Alexander Reben's Blabdroids take information from humans and beam it up into the social cloud.
Alexander Reben is trying to solve the problem of human knowledge. He knows that billions of ideas and stories are passed through oral tradition but that knowledge has no central repository. His solution is Blabdroid, self-learning robots that are building a social cloud.
Looking deeper into his problem Reben says that we can get knowledge from the internet, but the internet is not inquisitive and doesn’t hold any empathy. The Blabdroids are small autonomous robots that roam around asking questions of people and beams their answers up to Reben’s social cloud.
https://www.solveforx.com/moonshot/5646620347596800
Blabdroids are built to look friendly and unthreatening, and then roll up to people and ask them moderately personal questions. The examples in the videos ask people about their greatest regrets, what gift they would give to someone, or about the meaning of art.
The robots then send their knowledge to the social cloud, this knowledge can be catalogued and used to learn and teach others. Reben hopes that in the future a user can ask his Blabdroid a question and have his bot talk to others around the world to get an answer.
Reben created the Blabdroids as a project for his master’s thesis at MIT and has been developing his social cloud over the last five years. His film, Robots in Residence, was shown at the 2012 International Documentary Film Festival in Amsterdam and the 2013 Tribeca Film Festival in New York.

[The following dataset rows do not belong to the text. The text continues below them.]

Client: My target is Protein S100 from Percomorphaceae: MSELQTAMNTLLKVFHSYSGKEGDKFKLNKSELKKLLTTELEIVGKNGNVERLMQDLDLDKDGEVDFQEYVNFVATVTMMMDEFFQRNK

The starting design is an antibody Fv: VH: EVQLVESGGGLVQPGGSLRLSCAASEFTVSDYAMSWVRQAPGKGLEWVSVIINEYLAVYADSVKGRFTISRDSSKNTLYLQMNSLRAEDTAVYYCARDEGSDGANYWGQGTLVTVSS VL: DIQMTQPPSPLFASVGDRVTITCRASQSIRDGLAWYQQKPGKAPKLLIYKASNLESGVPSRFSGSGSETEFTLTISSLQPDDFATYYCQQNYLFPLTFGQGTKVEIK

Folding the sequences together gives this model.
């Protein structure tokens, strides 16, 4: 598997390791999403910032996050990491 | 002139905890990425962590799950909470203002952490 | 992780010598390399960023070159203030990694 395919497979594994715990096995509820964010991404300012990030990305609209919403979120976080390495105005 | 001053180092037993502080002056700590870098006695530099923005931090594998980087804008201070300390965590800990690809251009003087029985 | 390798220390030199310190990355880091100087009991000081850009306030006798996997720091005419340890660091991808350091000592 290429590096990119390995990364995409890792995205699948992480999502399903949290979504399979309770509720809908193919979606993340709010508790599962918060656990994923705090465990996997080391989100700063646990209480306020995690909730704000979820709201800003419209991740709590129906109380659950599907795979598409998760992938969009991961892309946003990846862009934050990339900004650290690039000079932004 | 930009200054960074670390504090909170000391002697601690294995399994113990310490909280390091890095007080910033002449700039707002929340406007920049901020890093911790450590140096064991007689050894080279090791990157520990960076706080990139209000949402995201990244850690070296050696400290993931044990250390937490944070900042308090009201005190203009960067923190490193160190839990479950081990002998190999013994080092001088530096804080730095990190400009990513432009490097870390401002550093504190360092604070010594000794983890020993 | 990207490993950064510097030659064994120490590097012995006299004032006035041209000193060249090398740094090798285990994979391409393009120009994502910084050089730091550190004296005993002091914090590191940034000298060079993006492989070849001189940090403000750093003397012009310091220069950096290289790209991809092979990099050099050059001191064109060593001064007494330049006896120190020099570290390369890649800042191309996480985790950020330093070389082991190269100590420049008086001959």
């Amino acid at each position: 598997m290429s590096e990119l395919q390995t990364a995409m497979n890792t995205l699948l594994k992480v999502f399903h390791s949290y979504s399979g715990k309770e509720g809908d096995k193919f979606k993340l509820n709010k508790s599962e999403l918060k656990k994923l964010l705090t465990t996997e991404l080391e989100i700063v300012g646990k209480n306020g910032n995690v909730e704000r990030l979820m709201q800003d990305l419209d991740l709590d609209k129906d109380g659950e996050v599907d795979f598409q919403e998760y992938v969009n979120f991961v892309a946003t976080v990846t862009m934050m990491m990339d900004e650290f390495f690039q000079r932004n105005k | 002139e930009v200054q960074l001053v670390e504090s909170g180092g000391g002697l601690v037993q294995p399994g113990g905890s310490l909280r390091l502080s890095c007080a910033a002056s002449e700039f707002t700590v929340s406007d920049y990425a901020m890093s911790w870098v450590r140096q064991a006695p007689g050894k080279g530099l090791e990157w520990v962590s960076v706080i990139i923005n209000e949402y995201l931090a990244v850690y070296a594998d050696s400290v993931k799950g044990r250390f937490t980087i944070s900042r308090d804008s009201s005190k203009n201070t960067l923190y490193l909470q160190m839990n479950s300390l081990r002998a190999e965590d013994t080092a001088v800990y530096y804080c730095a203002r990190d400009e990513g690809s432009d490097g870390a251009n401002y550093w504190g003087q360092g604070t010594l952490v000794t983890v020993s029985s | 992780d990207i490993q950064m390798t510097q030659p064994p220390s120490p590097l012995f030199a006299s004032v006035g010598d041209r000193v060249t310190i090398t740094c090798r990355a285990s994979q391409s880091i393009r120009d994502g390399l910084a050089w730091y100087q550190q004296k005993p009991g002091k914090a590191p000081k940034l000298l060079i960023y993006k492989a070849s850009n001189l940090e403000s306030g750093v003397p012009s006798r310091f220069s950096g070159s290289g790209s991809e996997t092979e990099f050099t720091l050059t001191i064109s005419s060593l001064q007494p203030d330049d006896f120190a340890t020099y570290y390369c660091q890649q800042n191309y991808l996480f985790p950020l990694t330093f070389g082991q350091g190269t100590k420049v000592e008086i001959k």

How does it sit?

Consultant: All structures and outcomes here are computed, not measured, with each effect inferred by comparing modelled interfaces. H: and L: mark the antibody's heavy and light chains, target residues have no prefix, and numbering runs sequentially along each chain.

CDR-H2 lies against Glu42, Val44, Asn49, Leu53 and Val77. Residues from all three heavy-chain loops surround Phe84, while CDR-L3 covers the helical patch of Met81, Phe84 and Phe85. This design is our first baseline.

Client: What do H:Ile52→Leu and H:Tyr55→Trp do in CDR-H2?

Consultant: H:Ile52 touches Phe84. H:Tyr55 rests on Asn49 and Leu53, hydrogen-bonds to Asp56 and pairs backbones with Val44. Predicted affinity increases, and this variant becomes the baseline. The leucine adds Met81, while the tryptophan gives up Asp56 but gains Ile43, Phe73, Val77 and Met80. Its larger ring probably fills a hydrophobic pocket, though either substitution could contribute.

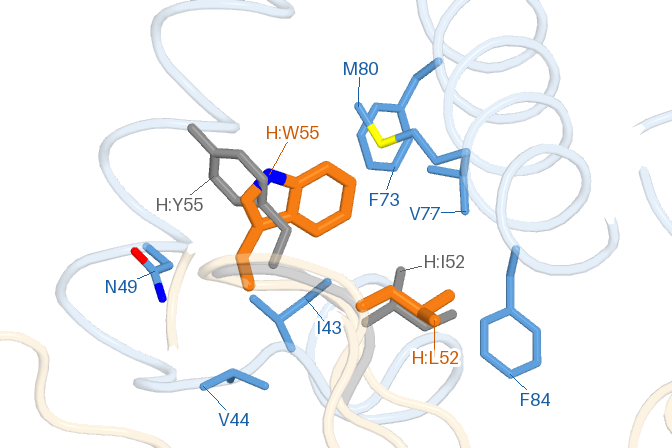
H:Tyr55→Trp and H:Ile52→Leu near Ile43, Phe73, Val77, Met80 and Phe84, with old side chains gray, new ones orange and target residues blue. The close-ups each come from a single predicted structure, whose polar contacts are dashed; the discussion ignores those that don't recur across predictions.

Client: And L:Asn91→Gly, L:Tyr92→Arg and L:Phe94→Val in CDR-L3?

Watching the Blabdroids interact with people is odd. The droids take advantage of the Eliza Effect, a human condition that occurs when we project human characteristics onto computers or machines. People give information to the droids that might not be given to another person, and the information is then sent up into the cloud.
This moonshot project is huge in scope but does not necessarily require massive amounts of investment and infrastructure to implement. There is a frustrating lack of information available about the machines themselves, their controllers or the methods used to send and catalog information.